The videos "crowd-out" posts from actual entrepreneurs with Down syndrome, potentially siphoning away business, Rowe said.
"There's lots of really talented people with Down syndrome out there who are making things, but it kind of reinforces the narrative that people with Down syndrome can't and it must be AI," he said.
- Ongoing trend -
This is not the first trend of its type, appropriating disadvantaged people for attention or profit online.
Down Syndrome International complained to Meta about sexualized deep-fakes of people with Down syndrome and this resulted in the removal of many videos. But Rowe said social media companies should be more proactive in preventing this kind of content from spreading.
AFP reached out to Meta about the new product-promoting trend but did not receive a response. According to TikTok’s community guidelines, the platform bans accounts engaging in deceptive or manipulative activity or discrimination. YouTube has similar policies about misleading spam.
While many of the videos AFP examined are no longer live, other accounts are still sharing the AI-generated clips redirecting users to products.
"The people behind the scenes are probably motivated by profit and have no regard for the damage they do in the process," Rowe said.
- Simple to generate -
Jeremy Carassco, co-founder of the AI research firm Riddance, said the number of accounts pushing this type of content indicates that the videos are working as a profit-making scheme.

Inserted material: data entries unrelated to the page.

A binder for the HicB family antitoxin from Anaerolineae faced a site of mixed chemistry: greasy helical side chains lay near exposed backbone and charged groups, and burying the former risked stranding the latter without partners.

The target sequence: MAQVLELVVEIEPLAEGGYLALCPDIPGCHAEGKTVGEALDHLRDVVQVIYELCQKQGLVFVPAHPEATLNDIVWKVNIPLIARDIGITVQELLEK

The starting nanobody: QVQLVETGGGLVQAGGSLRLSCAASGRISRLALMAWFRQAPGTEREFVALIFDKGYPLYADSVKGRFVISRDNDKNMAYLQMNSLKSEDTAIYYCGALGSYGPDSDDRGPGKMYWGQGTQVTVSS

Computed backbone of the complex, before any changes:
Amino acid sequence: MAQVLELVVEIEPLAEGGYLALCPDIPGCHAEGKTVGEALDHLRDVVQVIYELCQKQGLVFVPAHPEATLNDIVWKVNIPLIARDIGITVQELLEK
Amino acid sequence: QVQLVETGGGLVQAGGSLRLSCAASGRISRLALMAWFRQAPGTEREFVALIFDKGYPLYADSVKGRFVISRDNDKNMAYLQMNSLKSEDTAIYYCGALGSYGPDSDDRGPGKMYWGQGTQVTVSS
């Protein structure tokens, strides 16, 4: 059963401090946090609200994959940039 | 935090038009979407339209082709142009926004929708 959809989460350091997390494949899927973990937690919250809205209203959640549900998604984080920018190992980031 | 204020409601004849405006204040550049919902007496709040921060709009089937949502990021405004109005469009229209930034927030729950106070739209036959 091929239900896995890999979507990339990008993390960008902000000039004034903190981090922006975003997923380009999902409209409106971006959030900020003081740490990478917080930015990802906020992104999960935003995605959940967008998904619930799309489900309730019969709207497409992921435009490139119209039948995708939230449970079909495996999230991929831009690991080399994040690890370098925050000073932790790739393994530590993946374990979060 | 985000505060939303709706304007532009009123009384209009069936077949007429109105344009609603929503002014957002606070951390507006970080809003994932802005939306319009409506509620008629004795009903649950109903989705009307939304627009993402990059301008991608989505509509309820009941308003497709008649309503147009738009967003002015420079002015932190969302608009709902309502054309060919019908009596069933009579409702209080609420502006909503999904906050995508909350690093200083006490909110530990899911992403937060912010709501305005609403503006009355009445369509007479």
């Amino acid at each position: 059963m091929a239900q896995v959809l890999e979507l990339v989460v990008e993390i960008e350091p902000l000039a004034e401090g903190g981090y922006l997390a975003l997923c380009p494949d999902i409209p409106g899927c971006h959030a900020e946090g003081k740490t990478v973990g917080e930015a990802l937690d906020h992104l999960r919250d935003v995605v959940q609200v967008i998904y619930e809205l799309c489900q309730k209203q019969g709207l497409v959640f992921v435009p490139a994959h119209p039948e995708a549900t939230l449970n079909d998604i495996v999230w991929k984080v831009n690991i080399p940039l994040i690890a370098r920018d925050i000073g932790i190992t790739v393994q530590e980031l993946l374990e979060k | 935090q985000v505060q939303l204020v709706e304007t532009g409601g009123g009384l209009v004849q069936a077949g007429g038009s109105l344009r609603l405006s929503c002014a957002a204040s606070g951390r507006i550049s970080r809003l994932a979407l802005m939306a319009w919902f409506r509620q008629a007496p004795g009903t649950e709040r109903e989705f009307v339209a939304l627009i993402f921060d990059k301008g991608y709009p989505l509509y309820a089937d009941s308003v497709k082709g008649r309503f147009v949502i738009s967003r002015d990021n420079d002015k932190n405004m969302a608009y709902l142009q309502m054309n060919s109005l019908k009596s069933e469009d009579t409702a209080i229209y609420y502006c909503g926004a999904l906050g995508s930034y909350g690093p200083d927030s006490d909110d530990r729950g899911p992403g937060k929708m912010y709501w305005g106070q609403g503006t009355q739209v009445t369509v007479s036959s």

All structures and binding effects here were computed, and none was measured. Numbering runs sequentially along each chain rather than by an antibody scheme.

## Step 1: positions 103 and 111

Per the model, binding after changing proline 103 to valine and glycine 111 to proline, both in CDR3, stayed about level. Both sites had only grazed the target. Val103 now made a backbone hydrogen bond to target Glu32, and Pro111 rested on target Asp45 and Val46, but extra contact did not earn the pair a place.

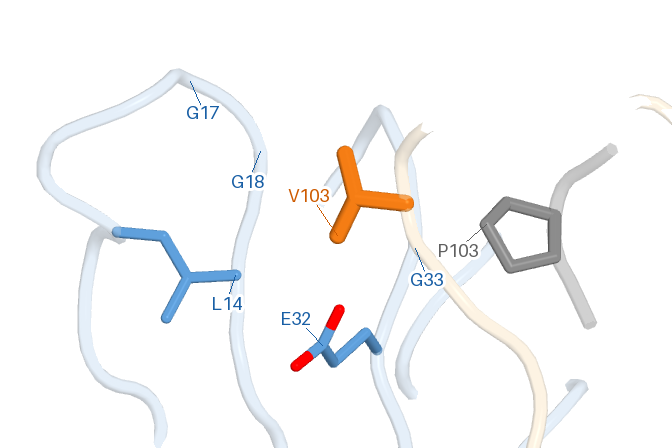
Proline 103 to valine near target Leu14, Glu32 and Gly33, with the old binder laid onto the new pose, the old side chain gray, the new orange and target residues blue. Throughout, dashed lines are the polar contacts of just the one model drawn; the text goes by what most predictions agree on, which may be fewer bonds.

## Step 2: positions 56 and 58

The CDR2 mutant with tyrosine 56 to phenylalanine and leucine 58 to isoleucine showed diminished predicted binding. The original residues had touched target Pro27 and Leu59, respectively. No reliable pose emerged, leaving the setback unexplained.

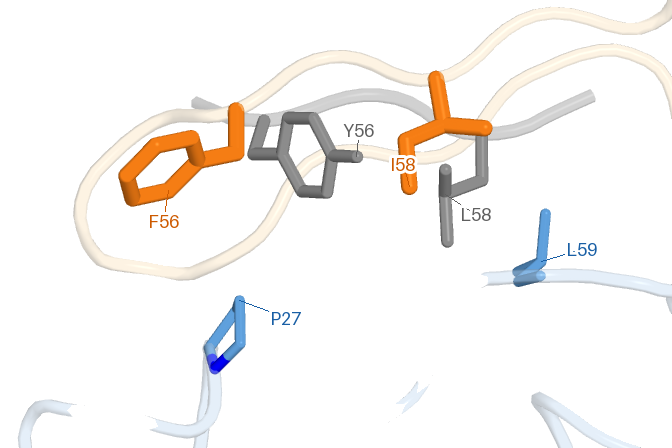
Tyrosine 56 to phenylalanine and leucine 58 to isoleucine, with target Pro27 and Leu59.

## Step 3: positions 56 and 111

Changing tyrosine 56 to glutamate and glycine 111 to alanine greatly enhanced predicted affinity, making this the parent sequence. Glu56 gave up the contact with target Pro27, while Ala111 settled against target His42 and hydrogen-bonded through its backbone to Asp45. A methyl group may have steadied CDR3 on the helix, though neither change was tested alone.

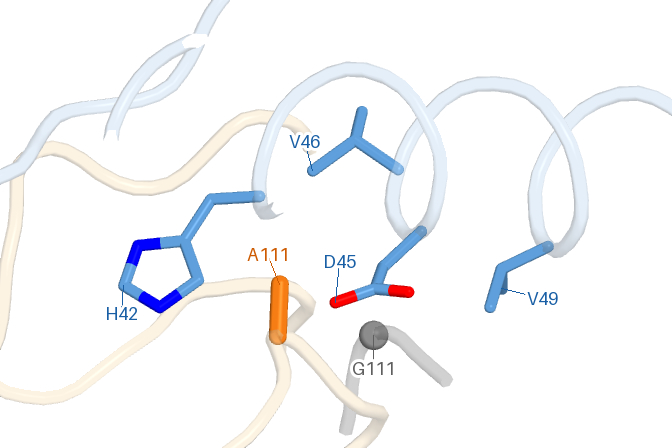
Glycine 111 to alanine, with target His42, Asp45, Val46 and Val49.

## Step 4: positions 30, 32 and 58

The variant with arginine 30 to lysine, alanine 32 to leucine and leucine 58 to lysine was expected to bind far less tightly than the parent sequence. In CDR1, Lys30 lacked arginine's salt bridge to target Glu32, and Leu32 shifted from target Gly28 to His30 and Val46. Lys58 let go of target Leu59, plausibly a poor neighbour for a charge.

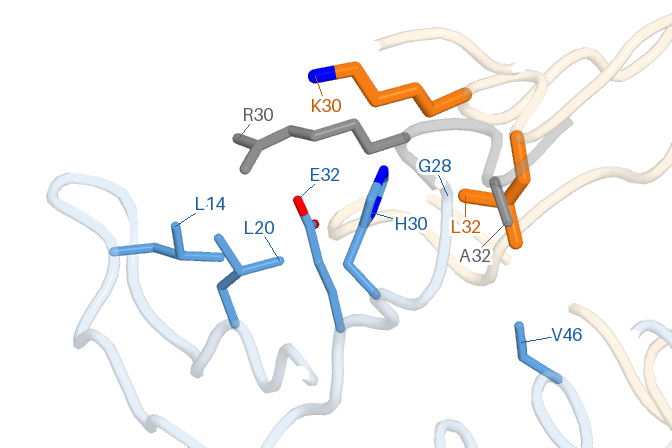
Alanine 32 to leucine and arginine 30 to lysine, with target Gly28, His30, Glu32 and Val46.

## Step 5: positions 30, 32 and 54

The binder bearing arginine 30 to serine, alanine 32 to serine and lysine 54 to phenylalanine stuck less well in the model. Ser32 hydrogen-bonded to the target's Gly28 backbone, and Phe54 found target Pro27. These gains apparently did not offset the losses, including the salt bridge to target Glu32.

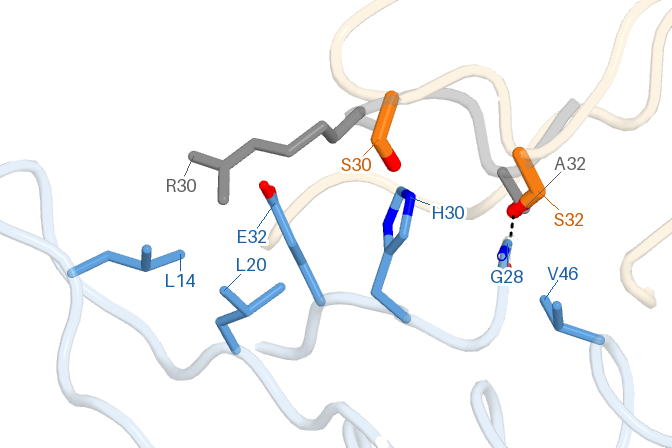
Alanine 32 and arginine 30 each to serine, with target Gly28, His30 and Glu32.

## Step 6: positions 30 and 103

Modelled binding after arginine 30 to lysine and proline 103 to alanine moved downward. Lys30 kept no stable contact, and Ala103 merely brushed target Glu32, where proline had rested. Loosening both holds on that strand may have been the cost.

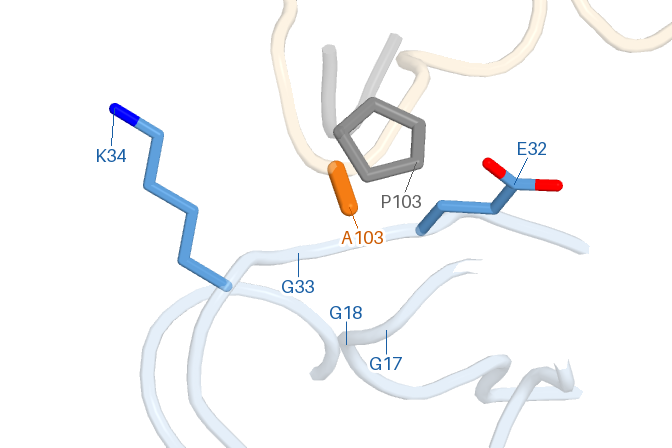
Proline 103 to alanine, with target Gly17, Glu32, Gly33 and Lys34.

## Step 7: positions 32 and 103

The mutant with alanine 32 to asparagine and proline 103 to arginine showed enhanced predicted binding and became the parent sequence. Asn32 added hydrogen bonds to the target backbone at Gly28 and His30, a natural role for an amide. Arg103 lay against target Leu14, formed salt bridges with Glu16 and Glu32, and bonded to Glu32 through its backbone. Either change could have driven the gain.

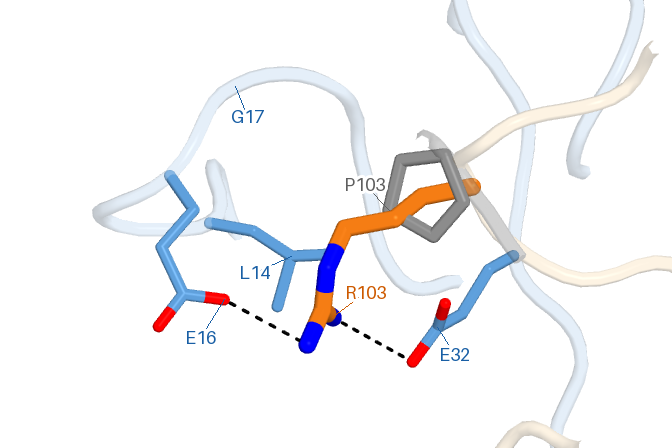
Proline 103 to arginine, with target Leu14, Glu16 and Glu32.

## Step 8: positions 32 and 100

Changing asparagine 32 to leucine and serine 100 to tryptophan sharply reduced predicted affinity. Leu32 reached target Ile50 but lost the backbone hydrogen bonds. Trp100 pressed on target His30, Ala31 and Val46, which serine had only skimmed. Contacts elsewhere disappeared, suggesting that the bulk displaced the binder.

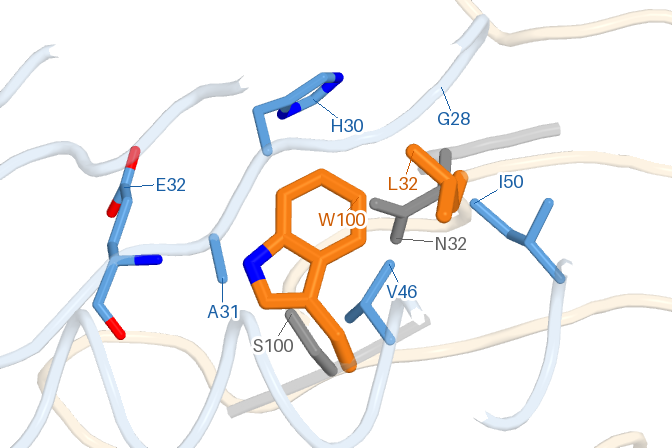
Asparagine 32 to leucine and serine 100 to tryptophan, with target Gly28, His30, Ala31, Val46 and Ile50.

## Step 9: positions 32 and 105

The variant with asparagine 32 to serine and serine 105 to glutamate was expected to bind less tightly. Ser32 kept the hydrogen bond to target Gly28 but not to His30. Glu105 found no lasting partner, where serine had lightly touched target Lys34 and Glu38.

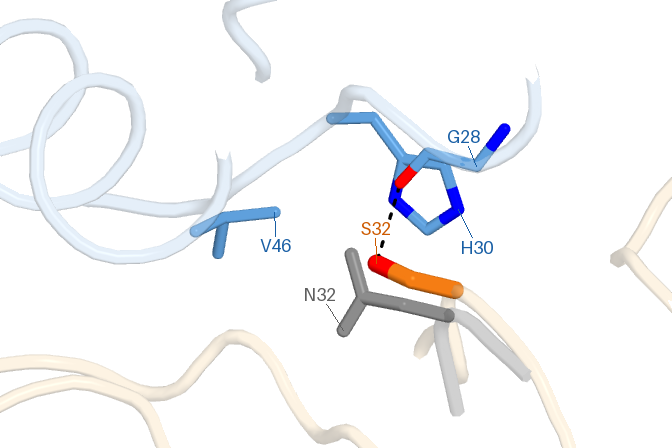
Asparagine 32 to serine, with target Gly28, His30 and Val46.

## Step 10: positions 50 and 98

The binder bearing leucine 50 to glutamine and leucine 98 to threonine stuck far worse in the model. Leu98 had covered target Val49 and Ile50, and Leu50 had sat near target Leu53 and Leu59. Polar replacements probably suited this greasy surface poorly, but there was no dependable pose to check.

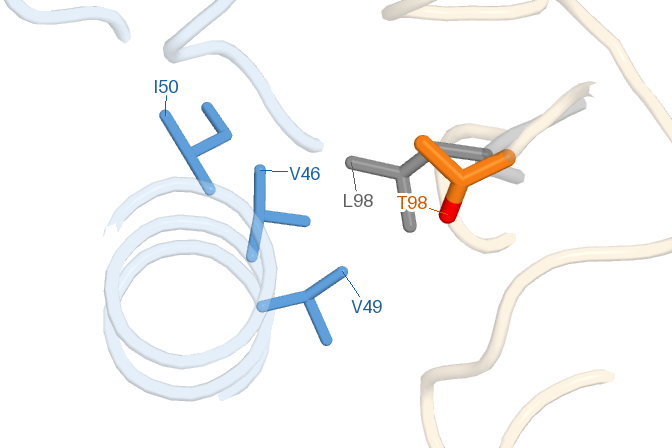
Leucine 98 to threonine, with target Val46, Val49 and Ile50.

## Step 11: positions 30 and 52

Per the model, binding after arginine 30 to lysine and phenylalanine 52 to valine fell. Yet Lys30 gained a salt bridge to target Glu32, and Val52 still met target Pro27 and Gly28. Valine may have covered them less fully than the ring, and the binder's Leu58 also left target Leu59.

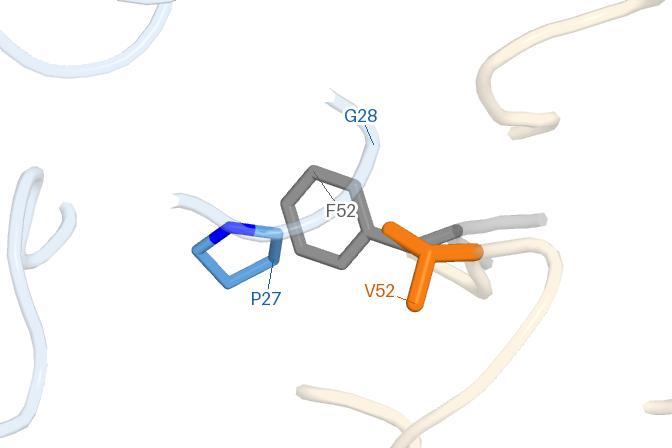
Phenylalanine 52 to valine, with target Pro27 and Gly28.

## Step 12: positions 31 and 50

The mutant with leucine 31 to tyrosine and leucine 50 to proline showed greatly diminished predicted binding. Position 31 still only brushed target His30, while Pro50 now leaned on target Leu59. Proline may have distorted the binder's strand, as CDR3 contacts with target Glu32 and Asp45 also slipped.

"There's a lot of system-wide failures that are compounding to make this worse," he said, pointing out that the videos are exceedingly easy to create and difficult to keep track of.
"It's why these have exploded to the degree that they have."
He said there were countless videos featuring the AI-generated figures with Down syndrome and said the same accounts had been trying to sell identical products using elderly synthetic characters.
AFP previously investigated a multilingual trend of videos stealing seniors’ identities to bait users into sympathetic purchases of slippers and dog collars.
"It feels like we're hitting kind of the bottom of what is permissible, and if they keep going further, I think something's going to happen," Carassco said.